• TASK BRIEF:
Two lines mark the range in the entries below: the one holding "Nanobody design on" and the one holding "The target is 4-oxalocrotonate". Set down those two and all lines between them, exactly.

• DATA EXTRACT:
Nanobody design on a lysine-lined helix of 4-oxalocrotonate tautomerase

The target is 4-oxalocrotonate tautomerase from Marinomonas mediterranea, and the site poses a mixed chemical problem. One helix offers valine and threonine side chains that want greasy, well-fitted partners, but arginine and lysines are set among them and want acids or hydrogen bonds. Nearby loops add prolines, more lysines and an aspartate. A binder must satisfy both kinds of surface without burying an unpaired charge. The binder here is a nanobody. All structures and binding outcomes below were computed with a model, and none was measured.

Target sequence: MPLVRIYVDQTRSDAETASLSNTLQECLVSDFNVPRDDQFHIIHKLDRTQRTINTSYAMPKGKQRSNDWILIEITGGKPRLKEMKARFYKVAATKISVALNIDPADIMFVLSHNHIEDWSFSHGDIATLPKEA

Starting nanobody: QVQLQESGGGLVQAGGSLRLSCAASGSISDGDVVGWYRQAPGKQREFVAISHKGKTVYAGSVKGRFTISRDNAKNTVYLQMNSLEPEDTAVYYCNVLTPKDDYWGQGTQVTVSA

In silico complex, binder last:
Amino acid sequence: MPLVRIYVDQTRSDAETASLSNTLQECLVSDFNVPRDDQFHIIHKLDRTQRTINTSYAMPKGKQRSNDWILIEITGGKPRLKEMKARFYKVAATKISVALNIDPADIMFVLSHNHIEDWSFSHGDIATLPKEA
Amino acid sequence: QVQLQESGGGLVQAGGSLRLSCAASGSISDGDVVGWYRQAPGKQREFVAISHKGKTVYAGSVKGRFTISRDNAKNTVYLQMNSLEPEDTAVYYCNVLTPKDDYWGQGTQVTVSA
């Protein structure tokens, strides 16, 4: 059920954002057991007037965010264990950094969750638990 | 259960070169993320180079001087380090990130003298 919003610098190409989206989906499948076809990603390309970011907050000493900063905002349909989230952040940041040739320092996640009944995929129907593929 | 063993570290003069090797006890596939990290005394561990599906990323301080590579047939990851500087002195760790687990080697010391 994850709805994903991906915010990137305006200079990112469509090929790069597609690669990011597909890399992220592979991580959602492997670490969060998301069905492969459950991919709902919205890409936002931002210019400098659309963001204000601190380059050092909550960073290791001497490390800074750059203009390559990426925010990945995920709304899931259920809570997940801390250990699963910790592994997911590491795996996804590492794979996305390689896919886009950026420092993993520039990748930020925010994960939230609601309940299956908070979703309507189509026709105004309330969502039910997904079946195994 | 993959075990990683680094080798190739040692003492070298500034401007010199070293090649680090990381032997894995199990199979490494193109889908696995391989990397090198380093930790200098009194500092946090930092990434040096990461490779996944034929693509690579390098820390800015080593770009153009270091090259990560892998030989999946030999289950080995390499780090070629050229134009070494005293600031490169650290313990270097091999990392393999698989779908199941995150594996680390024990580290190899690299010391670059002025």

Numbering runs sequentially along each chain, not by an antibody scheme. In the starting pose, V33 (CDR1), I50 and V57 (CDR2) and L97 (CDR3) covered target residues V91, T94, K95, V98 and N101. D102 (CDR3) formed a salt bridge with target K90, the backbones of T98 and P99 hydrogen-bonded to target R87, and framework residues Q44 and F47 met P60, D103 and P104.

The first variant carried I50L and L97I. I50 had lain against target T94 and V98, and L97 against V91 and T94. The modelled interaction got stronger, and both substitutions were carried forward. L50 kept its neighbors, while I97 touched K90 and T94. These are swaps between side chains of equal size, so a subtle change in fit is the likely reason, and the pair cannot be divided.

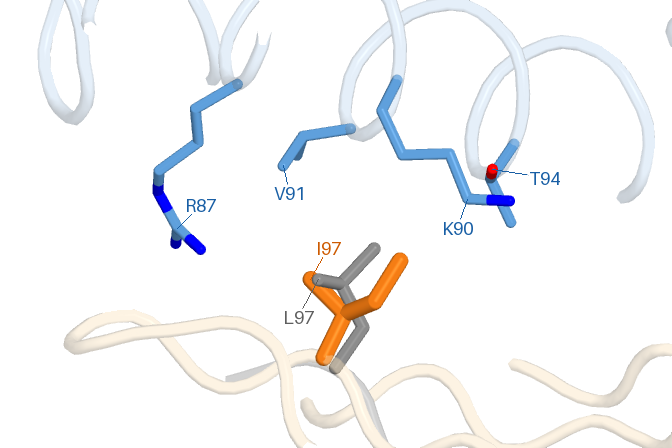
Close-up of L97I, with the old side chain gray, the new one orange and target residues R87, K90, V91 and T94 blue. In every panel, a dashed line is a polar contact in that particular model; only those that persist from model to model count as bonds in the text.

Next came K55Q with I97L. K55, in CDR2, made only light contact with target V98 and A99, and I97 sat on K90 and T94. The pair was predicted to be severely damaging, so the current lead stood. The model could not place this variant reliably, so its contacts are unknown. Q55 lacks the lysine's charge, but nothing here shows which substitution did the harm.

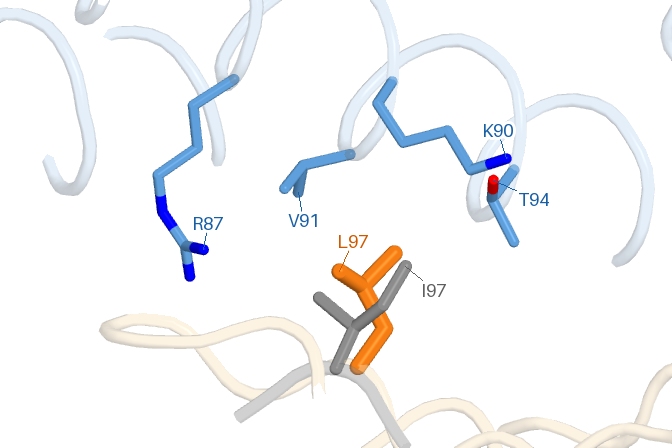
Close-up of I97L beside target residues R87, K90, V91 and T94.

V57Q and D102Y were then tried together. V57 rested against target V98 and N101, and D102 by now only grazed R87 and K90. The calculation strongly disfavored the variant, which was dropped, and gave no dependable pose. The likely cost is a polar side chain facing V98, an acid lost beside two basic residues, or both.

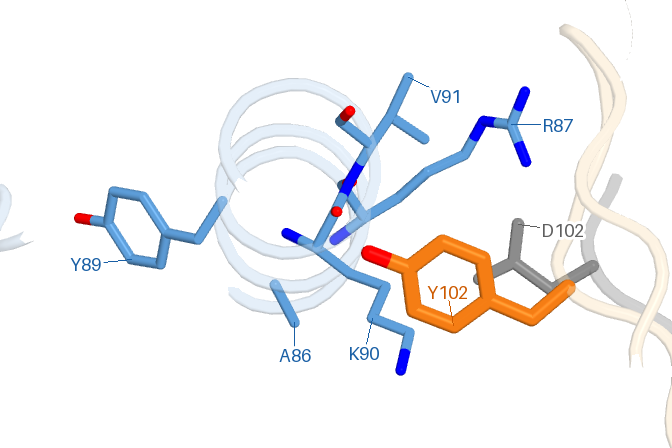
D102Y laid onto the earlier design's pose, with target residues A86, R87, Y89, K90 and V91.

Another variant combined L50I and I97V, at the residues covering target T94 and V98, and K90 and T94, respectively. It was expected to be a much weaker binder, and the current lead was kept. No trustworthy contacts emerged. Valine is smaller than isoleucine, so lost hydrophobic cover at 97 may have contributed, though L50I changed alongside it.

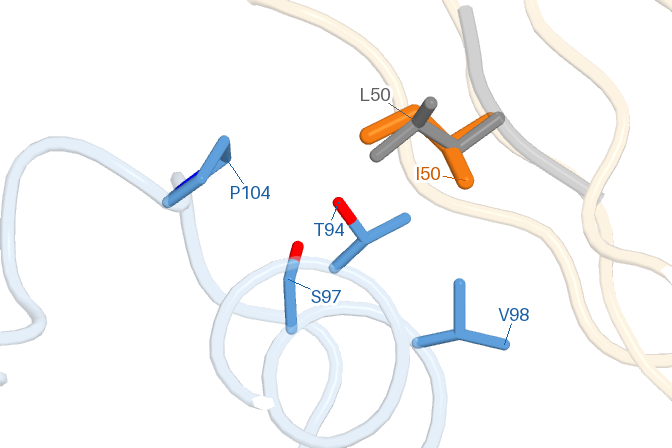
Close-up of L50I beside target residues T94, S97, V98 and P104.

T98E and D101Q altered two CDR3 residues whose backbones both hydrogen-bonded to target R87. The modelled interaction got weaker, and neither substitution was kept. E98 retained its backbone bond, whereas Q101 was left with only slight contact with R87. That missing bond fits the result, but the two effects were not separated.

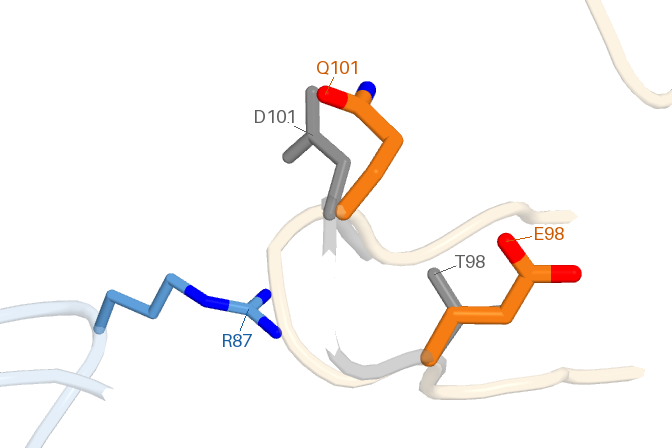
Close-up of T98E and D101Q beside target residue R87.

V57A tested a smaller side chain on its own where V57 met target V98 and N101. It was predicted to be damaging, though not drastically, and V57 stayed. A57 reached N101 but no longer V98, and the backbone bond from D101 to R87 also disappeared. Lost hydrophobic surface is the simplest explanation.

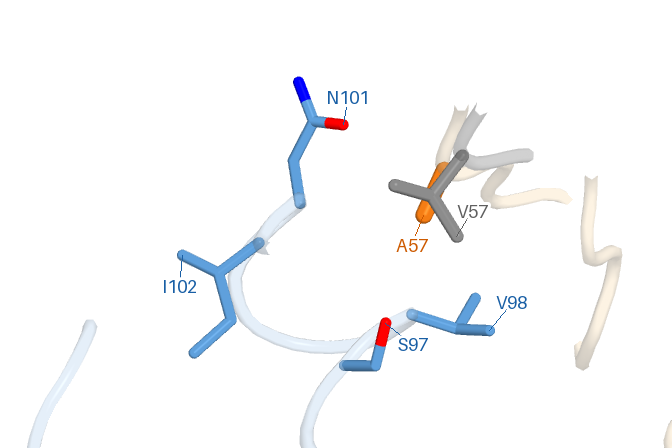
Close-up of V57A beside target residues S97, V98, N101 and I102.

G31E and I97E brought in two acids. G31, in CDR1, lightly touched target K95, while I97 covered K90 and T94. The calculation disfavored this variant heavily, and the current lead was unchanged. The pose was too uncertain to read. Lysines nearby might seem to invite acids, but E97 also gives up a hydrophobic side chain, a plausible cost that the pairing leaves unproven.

* * *

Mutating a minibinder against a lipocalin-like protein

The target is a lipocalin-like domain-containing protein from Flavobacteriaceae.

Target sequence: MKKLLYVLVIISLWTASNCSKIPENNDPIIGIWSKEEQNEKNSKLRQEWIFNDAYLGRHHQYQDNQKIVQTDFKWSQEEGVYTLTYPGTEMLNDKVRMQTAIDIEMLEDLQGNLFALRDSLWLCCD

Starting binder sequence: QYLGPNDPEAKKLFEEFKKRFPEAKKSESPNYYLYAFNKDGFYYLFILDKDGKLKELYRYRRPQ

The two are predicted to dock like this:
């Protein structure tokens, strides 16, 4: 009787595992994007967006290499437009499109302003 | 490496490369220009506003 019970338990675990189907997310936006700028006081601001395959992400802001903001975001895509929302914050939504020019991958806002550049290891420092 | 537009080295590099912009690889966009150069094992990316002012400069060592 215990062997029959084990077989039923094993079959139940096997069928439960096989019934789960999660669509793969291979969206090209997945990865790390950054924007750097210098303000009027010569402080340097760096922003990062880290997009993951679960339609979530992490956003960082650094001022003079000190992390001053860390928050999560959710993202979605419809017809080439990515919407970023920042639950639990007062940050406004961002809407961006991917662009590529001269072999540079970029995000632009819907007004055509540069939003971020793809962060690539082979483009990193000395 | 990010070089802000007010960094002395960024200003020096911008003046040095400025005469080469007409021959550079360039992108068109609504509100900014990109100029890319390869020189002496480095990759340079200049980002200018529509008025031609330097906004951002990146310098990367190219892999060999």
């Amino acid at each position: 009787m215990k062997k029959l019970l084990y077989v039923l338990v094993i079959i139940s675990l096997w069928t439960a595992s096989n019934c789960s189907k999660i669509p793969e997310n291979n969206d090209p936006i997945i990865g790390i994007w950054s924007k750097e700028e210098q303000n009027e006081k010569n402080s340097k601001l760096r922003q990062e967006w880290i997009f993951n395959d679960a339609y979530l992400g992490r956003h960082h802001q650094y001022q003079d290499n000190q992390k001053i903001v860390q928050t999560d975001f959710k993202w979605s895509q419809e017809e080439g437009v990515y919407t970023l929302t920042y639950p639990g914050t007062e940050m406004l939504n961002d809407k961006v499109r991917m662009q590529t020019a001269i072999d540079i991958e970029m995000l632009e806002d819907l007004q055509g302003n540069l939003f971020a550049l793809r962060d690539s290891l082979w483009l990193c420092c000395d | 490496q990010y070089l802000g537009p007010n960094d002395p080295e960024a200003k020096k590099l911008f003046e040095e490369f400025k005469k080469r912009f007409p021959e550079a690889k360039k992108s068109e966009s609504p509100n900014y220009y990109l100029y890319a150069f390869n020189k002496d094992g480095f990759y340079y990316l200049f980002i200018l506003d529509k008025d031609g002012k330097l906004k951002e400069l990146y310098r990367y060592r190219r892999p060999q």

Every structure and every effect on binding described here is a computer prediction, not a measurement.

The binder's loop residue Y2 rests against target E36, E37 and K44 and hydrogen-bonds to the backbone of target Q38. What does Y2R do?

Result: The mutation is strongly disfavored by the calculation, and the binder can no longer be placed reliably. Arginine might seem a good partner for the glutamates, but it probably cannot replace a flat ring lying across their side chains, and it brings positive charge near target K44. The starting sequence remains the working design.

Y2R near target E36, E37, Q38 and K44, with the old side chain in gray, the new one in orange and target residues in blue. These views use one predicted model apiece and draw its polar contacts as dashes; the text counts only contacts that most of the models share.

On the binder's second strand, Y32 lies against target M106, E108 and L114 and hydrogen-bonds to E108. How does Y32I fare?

• SOLUTION TO THIS PROBLEM:
Nanobody design on a lysine-lined helix of 4-oxalocrotonate tautomerase

The target is 4-oxalocrotonate tautomerase from Marinomonas mediterranea, and the site poses a mixed chemical problem. One helix offers valine and threonine side chains that want greasy, well-fitted partners, but arginine and lysines are set among them and want acids or hydrogen bonds. Nearby loops add prolines, more lysines and an aspartate. A binder must satisfy both kinds of surface without burying an unpaired charge. The binder here is a nanobody. All structures and binding outcomes below were computed with a model, and none was measured.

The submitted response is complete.